Geis’ characters seldom face the beholder, providing an interesting area of tension between work and beholder. As the beholder, you are often left to your own devices, as there is nothing to help explain who the characters are, and Geis repeatedly omits to tell the story that would allow you to relate in some way to the characters. So you might feel that you are looking at characters outside time and place – who are in a peculiar world, shut off from all external disturbances.
Geis’ technical prowess and aesthetic sensibility seem to be reinforced in his new series of works. Here, as so often before, Geis has drawn his inspiration from classic film history, the expressive possibilities of photography and the potential offered by reproduction. The point of departure of the series is Hans W. Geissendörfer’s film Der Zauberberg (1982), which is based on Thomas Mann’s novel of the same name (1924). Geis’ works are based on randomly selected scenes from the film. The highly subjective processing of these “moving images” is a continuation of Geis’ interest in exploring existential themes in a pictorial space where, together, technique, composition and motif form clear associations to the fundamentals of human self-understanding and understanding of the world.
In an art historical context, this leads me to think of the Danish artist Vilhelm Hammershøi (1864–1916), who, around the turn of the last century, painted compositions of modern man’s experience of being divided, uncertain and alienated in a changing world.

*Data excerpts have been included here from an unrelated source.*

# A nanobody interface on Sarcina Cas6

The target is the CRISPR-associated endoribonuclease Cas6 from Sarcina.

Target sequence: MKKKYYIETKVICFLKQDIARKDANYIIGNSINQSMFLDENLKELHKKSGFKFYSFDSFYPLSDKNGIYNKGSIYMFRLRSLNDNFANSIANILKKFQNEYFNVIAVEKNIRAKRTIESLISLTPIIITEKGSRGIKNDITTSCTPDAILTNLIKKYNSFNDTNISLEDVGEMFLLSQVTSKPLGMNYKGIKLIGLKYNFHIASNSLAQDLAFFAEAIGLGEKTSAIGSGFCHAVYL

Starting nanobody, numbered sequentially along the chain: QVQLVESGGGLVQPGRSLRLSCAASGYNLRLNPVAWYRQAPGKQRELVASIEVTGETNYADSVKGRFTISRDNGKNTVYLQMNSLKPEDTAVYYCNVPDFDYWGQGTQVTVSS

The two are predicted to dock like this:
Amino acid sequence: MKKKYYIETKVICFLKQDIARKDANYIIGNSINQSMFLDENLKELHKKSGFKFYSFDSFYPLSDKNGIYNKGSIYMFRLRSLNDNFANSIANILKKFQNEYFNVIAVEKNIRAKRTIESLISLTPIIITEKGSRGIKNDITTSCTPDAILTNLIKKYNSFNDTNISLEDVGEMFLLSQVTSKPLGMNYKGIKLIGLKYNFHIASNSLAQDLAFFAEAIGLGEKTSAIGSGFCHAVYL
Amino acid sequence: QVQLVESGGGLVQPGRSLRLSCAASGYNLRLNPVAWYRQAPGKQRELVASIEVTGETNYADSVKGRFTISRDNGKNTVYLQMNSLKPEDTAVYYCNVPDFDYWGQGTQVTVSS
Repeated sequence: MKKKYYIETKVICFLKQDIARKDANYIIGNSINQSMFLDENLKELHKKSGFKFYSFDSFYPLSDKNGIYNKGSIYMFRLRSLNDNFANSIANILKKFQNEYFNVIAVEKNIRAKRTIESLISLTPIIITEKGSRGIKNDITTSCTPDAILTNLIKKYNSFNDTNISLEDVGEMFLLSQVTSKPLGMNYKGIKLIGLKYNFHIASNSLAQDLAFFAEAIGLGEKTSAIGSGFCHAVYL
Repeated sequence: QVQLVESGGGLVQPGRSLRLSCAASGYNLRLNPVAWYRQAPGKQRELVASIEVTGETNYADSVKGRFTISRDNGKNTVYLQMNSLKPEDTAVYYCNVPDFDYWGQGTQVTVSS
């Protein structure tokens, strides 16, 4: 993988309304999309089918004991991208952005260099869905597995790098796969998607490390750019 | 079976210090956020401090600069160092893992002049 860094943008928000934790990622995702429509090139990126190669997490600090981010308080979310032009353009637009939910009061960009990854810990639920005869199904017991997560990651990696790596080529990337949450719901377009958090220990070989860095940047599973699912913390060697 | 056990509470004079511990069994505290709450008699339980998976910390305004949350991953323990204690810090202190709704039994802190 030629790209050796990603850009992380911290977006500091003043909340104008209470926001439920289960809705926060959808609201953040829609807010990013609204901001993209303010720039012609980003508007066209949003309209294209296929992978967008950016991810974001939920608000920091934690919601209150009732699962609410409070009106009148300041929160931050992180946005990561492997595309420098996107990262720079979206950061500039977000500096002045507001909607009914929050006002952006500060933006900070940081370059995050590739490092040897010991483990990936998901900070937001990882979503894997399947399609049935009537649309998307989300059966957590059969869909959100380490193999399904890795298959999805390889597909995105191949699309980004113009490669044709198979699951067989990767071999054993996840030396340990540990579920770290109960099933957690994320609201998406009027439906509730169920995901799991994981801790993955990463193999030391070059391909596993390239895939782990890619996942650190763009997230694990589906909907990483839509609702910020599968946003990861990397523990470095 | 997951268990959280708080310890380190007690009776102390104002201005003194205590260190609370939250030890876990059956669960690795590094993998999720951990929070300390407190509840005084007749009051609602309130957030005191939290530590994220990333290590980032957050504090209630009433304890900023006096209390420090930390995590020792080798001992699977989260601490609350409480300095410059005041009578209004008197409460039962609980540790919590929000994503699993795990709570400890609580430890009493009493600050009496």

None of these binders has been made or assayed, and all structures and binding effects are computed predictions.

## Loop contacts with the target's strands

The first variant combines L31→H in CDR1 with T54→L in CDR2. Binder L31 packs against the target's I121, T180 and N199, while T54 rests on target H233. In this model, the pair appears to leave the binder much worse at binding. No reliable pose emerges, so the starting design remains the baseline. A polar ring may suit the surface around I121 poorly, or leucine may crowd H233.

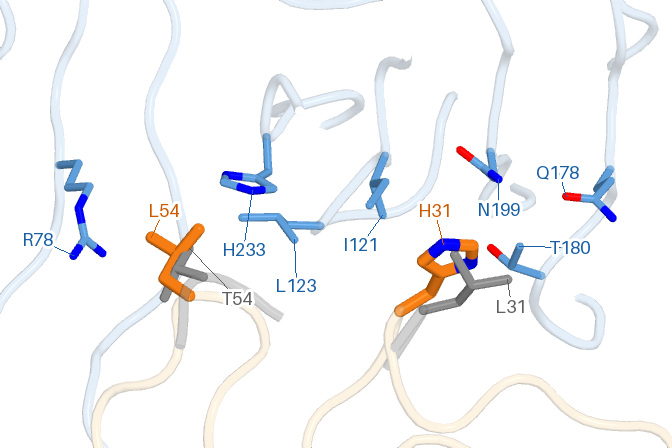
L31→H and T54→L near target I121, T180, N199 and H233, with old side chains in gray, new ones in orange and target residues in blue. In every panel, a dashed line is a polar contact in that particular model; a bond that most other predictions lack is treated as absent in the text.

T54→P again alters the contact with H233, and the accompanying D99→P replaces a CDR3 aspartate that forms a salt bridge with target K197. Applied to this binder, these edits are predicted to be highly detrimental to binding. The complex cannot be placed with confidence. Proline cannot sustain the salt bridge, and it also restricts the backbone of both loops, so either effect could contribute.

A gentleman is standing in the foreground. He is wearing a black suit. His right hand is lifted. In his left hand, a glass, which he is holding up to his mouth. Behind him is a table with a white tablecloth, where several people appear to have sat down. In the background, a glimpse of a crowd with illuminated faces and tuxedo-clad bodies. The atmosphere of the room seems strikingly graduated in the diffusion of indeterminate colours. The meticulous staging and the precise arrangement merge, supporting a common relation, i.e. the story of a young man whose educational journey is going to open up the mental and physical layers of a vulnerable existence in a time marked by upheaval. And his distant or indistinct expression expresses an emptiness and melancholy that seem so undeniable and strong.
Hammershøi was interested in the possibilities offered by photography as a means of entry to a painting. He had a particular eye for the structuring of space, which can be compared to cinematic spaces, those of Carl Th. Dreyers, for example (Annette Rosenvoldt Hvidt 2012). And in his in-depth work looking at the possibility of imbuing the painting with a sensual space, which could be explored in a number of ways, his characters are seen as bearing elements, who – like Geis’ characters – never seem superfluous.
In another work, Geis has portrayed several characters together: A couple is seen on either side of a table in the foreground, a conductor is standing with his back to us in the middle ground, and a polyphonic choir is placed in the background. The composition is well balanced in terms of its rhythm, texture and colouring. However, the relationship between the characters is complicated. What catches the eye are the two people at the table and their ambiguous body language. Whether they are together is difficult to see. They do not appear to have contact with each other. The man seems contemplative and withdrawn. The woman seems upset by something that the beholder cannot see – or hear. There seems to be something else going on here; the individual characters are more than just extras in the grand narrative: By means of their individualisation and physical appearance in the room, they draw the beholder’s attention, paving the way for other stories unrelated to Mann’s story. And, strangely, although Geis does not mediate direct contact – as the beholder is unable to become on intimate terms with the characters because they seem isolated and thus inaccessible – a certain intimacy can be felt by virtue of the somewhat fabulous atmosphere of the work.
Characteristic of all the works is the fact that they contain more than the naked eye can see. As the beholder, you are invited to use your senses in the perception process, which extends further and deeper – and which, once and for all, demonstrates that Geis’ art goes places where what you can see seems to fall short.